“Artificial intelligence (AI) can be a tool in healthcare to interpret ECG and detect diseases affecting the heart.”
Source: UPPSALA UNIVERSITY
Artificial intelligence (AI) can be a tool in healthcare to interpret ECG and detect diseases affecting the heart. Researchers at Uppsala University, together with cardiac specialists in Brazil, have developed an AI that automatically diagnoses cardiac fibrillation and five other of the most common ECG abnormalities as well as cardiac doctors.
An electrocardiogram, or ECG, is a chart that shows the electrical signals generated in the heart and can reveal various types of diseases that affect it. It is used routinely in care and every ECG today must be interpreted manually by a heart specialist.
The new study shows how an AI can automatically diagnose anomalies that can be detected in an ECG. The AI has first been trained on more than 2 million ECGs collected by cardiac specialists who have been diagnosed by cardiac specialists. In this way, it learns to find the typical patterns for six of the most common ECG abnormalities and can then diagnose a completely different patient with any of these diseases, as well as a cardiac specialist.

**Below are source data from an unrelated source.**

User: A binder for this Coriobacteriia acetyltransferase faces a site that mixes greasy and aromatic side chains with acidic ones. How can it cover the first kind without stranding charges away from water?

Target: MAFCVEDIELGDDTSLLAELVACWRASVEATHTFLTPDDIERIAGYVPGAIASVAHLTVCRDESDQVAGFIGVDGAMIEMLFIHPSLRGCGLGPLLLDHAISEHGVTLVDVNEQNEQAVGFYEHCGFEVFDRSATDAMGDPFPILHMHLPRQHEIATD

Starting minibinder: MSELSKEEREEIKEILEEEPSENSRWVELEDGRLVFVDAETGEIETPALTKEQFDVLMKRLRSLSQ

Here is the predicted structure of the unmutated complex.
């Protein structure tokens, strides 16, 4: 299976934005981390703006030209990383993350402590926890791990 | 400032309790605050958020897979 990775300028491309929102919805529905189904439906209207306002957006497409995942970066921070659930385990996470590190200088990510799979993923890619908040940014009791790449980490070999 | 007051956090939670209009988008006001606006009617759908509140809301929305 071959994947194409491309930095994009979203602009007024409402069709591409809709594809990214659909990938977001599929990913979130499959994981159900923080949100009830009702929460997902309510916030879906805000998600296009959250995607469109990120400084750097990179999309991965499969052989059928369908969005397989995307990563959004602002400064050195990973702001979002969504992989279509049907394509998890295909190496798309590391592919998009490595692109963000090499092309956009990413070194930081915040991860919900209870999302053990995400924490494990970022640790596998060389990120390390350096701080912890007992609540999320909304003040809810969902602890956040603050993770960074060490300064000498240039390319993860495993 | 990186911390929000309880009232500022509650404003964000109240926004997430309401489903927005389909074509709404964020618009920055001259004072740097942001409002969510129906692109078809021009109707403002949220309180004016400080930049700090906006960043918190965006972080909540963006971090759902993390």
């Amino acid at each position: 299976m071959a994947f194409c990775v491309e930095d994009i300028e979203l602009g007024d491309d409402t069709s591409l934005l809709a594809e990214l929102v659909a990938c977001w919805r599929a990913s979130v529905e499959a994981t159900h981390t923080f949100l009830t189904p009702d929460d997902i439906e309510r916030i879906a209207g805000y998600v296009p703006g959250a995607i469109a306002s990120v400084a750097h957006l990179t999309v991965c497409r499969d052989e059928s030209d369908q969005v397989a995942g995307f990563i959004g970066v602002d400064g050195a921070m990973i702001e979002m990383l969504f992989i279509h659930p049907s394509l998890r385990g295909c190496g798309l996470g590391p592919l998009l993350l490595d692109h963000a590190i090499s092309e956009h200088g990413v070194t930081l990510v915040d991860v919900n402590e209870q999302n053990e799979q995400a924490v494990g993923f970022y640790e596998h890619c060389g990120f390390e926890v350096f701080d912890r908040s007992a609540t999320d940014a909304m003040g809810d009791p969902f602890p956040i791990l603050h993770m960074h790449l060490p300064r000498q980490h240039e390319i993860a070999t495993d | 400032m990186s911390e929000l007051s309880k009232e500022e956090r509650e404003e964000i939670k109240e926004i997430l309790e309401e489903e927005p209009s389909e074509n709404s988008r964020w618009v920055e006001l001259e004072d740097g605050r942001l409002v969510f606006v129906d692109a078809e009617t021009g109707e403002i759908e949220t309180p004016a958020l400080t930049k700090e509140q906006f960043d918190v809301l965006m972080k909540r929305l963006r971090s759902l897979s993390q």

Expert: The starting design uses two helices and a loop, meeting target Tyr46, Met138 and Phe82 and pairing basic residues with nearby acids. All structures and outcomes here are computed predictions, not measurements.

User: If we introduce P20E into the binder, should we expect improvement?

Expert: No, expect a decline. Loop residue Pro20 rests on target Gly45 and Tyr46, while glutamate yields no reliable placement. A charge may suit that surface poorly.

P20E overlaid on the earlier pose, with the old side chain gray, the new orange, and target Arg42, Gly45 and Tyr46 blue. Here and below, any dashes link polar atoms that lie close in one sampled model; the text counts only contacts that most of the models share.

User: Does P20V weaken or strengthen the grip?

Opportunity to improve cardiac care
Yet the method is not ready to be used in medical clinics and hospitals. But the researchers believe that in the future it has great opportunities to improve cardiac care in low- and middle-income countries where large sections of the population do not have the same access to specialists who can interpret the ECG that we have here in Sweden.

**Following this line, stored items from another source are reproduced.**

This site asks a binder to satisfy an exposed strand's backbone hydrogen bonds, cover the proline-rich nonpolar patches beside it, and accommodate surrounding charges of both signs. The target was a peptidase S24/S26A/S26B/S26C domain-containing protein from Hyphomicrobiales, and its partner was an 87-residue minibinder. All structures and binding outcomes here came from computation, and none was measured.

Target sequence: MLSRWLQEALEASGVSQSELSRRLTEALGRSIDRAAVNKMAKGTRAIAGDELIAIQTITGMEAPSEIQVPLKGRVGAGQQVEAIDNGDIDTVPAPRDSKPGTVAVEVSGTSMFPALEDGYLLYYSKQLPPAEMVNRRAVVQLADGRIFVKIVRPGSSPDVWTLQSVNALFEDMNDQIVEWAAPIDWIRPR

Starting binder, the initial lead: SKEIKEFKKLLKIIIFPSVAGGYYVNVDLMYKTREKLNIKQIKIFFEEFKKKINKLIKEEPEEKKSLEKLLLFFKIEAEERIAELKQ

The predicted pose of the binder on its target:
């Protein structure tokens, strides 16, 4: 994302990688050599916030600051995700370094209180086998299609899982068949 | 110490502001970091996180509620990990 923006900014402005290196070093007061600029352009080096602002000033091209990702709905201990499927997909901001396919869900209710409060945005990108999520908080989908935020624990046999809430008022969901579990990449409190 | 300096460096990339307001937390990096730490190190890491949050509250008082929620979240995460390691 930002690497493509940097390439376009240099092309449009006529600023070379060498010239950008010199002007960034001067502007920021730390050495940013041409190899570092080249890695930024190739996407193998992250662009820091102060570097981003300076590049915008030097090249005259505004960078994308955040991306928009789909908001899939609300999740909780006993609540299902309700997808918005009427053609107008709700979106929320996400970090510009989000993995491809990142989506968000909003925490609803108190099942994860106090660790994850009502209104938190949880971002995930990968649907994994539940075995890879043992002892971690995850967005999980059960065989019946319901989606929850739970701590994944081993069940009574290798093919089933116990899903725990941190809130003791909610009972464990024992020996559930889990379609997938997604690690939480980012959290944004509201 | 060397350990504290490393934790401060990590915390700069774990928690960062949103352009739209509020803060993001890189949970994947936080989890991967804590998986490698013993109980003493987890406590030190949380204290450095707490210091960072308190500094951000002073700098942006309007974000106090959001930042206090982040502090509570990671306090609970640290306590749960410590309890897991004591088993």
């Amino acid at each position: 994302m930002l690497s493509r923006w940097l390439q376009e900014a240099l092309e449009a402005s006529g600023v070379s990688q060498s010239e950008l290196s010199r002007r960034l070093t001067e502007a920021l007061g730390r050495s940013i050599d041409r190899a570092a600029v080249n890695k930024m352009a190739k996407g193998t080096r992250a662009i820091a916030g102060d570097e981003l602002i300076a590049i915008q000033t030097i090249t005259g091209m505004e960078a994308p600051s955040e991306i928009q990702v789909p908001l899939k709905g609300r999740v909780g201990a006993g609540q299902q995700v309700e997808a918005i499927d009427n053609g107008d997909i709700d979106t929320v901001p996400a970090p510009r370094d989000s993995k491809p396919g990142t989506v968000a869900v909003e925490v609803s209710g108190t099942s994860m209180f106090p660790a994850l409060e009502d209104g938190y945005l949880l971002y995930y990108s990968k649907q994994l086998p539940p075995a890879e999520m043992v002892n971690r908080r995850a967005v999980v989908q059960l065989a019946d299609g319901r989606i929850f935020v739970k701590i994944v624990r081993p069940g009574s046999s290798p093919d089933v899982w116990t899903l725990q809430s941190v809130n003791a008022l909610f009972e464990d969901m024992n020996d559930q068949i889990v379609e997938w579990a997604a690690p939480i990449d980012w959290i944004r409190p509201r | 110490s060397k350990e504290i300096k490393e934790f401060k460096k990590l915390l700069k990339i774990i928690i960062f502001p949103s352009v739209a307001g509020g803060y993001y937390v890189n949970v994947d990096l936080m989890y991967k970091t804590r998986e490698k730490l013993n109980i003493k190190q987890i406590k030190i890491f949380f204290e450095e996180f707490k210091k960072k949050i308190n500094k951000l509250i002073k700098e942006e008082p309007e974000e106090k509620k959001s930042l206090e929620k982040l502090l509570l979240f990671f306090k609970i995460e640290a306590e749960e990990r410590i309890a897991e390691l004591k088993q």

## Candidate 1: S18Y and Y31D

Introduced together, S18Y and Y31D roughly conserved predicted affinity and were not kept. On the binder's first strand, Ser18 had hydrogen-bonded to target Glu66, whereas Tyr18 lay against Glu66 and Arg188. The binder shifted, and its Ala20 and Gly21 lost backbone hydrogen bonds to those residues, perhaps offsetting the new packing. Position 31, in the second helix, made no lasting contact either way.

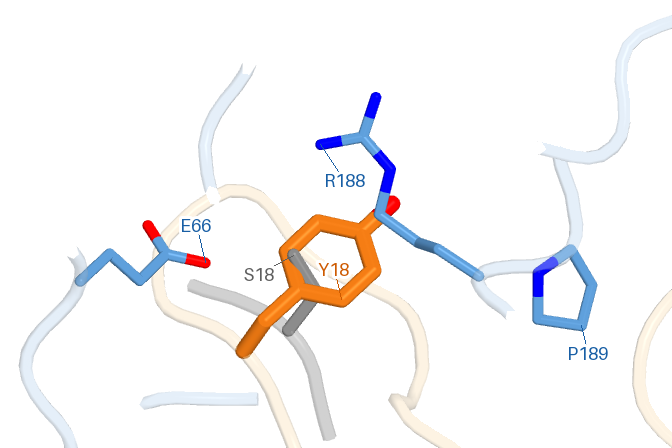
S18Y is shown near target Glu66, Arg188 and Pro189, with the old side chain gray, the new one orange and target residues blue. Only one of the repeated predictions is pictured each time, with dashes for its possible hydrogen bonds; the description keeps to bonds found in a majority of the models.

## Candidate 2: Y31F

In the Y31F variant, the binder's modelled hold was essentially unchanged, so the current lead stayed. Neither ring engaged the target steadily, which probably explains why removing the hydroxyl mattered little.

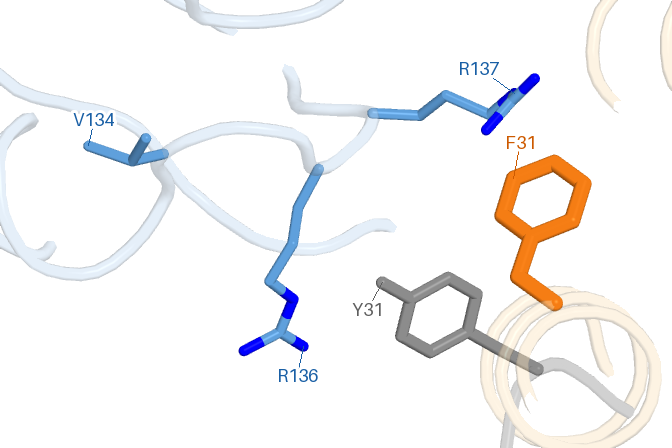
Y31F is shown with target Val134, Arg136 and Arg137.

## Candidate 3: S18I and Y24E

– This is the first result of a collaboration that we have built up over the past two years. To dare to invest in this type of deep collaboration between researchers in AI and researchers in medicine I believe very much in the future to create new knowledge that can help us people to a better life, says Thomas Schön, professor of regulatory technology and researcher in machine learning / AI, who is responsible for the technical part of the study.

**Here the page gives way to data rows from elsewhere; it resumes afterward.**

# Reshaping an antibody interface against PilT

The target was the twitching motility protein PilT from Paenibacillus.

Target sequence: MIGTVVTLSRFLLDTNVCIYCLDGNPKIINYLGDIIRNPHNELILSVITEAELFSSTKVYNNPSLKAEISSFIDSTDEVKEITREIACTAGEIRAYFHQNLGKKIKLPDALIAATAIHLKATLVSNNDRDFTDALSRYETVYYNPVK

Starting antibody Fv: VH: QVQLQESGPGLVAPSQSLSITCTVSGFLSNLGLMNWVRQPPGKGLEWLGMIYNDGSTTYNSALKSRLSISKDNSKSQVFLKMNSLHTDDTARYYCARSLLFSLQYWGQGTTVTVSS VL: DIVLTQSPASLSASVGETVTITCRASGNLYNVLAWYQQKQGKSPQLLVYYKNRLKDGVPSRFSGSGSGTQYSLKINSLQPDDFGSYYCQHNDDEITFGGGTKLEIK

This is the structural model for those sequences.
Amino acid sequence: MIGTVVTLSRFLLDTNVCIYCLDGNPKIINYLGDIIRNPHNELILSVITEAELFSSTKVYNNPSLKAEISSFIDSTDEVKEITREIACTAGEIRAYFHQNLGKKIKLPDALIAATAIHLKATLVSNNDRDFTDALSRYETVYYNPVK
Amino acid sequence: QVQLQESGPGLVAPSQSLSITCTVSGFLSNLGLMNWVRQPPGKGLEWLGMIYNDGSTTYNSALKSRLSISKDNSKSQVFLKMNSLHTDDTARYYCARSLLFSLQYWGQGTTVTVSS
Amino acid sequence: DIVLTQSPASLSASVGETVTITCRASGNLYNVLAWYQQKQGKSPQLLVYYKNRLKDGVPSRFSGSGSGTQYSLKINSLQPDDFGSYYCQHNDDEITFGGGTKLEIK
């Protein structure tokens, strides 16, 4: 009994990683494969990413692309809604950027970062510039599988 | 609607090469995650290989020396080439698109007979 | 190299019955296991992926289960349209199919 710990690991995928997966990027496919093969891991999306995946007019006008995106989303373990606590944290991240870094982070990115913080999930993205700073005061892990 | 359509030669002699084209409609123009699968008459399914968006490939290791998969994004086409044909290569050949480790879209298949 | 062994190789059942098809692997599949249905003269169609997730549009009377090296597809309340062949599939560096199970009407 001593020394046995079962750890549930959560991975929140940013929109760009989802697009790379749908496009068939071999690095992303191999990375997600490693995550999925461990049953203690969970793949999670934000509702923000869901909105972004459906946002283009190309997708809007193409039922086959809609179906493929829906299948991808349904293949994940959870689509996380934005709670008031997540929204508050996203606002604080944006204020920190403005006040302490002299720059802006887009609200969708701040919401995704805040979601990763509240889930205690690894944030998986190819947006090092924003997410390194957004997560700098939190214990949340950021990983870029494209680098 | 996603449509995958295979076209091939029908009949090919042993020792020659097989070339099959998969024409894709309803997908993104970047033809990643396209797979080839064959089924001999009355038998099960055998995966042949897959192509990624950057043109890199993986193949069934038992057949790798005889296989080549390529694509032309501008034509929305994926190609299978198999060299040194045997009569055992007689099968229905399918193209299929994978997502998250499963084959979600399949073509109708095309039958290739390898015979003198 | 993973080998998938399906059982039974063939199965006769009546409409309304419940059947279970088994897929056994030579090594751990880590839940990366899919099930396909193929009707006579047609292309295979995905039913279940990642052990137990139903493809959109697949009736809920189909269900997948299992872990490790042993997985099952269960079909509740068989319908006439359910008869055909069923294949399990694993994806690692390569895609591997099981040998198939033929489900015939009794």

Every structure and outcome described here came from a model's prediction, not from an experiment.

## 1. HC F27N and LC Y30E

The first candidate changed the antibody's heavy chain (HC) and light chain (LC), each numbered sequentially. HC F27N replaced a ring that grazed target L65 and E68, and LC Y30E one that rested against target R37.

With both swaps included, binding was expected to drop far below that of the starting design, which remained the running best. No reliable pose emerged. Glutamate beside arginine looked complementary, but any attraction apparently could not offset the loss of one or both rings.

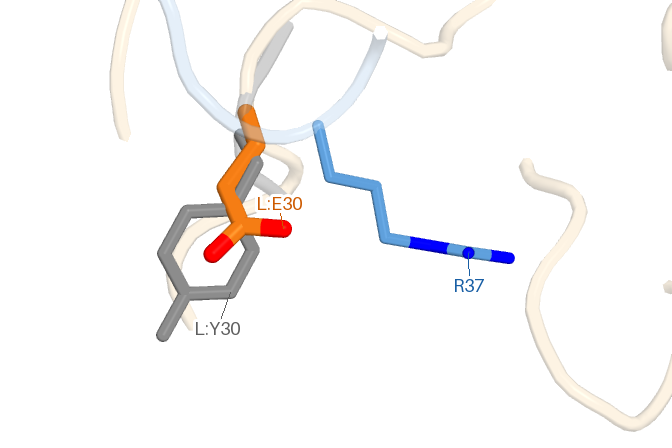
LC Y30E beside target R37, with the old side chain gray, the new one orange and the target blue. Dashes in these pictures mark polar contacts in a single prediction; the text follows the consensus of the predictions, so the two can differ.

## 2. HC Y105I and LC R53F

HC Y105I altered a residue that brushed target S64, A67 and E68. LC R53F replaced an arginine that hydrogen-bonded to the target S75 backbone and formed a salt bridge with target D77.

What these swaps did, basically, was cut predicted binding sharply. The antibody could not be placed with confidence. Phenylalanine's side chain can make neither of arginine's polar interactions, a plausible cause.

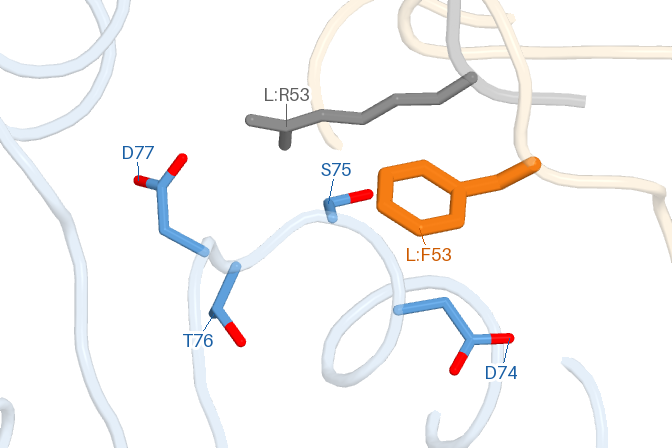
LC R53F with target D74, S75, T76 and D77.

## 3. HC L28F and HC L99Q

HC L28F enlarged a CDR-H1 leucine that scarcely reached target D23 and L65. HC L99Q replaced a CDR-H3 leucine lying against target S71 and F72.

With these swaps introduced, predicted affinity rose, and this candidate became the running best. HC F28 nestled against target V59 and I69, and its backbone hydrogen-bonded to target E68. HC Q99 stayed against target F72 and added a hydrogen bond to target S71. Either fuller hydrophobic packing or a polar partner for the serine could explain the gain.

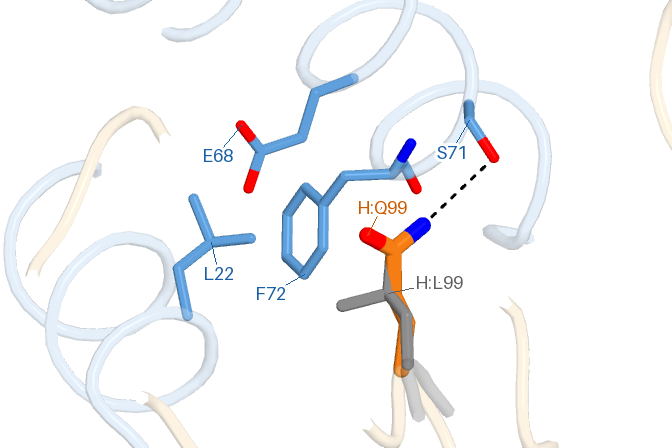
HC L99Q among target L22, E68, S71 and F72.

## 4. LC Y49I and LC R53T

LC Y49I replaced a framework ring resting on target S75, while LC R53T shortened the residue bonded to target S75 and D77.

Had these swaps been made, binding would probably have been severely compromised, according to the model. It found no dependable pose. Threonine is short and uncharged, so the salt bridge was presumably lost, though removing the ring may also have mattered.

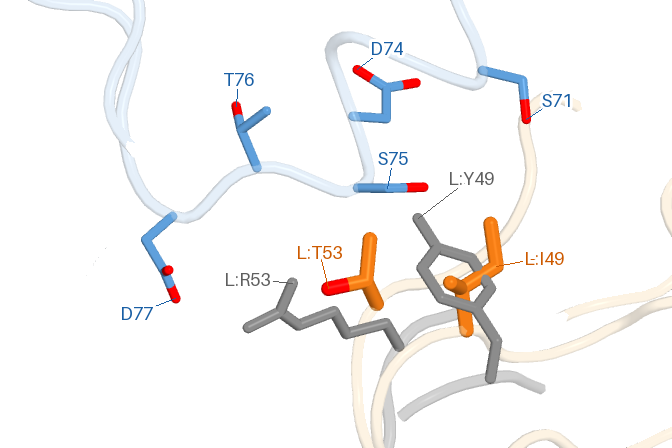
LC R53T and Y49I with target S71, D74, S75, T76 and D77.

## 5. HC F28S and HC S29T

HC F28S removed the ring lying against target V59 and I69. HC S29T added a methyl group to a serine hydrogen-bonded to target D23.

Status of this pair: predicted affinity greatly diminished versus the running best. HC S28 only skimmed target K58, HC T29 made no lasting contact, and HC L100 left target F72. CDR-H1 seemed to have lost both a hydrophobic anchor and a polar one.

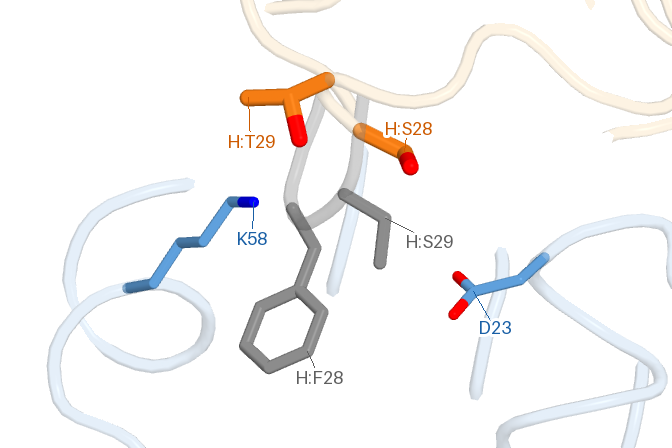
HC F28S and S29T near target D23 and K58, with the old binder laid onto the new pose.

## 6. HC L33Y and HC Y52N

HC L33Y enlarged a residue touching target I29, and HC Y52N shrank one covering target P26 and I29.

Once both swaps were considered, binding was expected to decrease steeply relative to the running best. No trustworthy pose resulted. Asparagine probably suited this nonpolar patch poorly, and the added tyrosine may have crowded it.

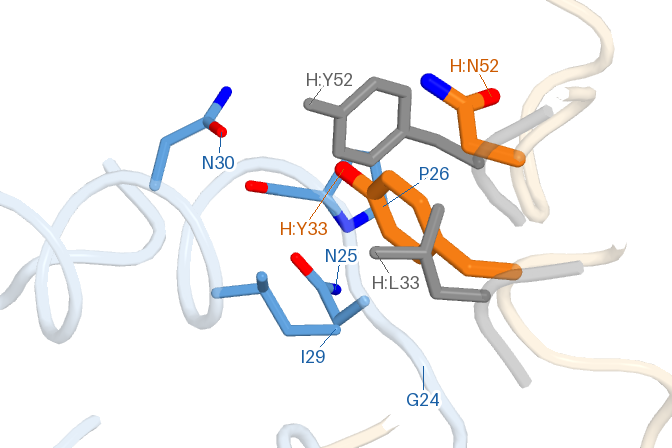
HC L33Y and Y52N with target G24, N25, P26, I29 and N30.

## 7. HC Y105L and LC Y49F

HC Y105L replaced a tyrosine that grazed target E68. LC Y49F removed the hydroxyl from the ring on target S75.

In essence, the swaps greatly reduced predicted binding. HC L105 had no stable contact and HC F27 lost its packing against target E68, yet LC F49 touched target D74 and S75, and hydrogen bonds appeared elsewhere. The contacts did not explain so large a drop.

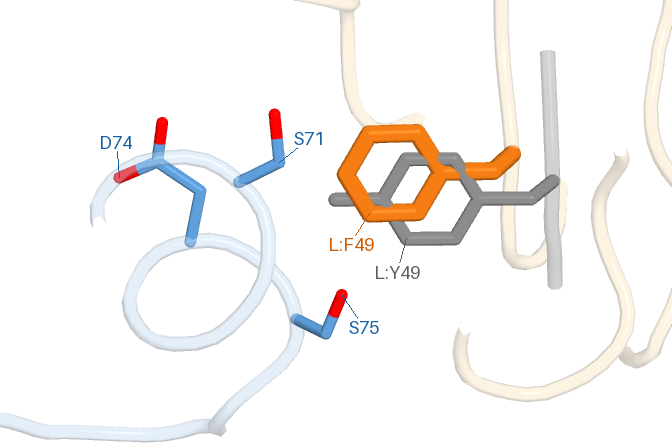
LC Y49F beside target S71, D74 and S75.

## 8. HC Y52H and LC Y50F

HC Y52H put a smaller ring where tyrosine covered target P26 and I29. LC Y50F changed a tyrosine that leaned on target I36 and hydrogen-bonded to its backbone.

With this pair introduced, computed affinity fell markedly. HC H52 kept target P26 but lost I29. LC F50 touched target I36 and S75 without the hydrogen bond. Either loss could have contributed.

Model that learns to solve problems
The mathematical model, so-called deep artificial neural networks, which underlie this study is a good example of the basic idea in machine learning where computers themselves build a model and use it to learn to solve data from collected data. That method differs from the classic way of working with a computer and where the computer is manually programmed exactly for the specific task it is to solve. In many problems, the results have been found to be better if machine learning is used and the computer itself can find patterns from numbers, texts, diagrams and pictures collected.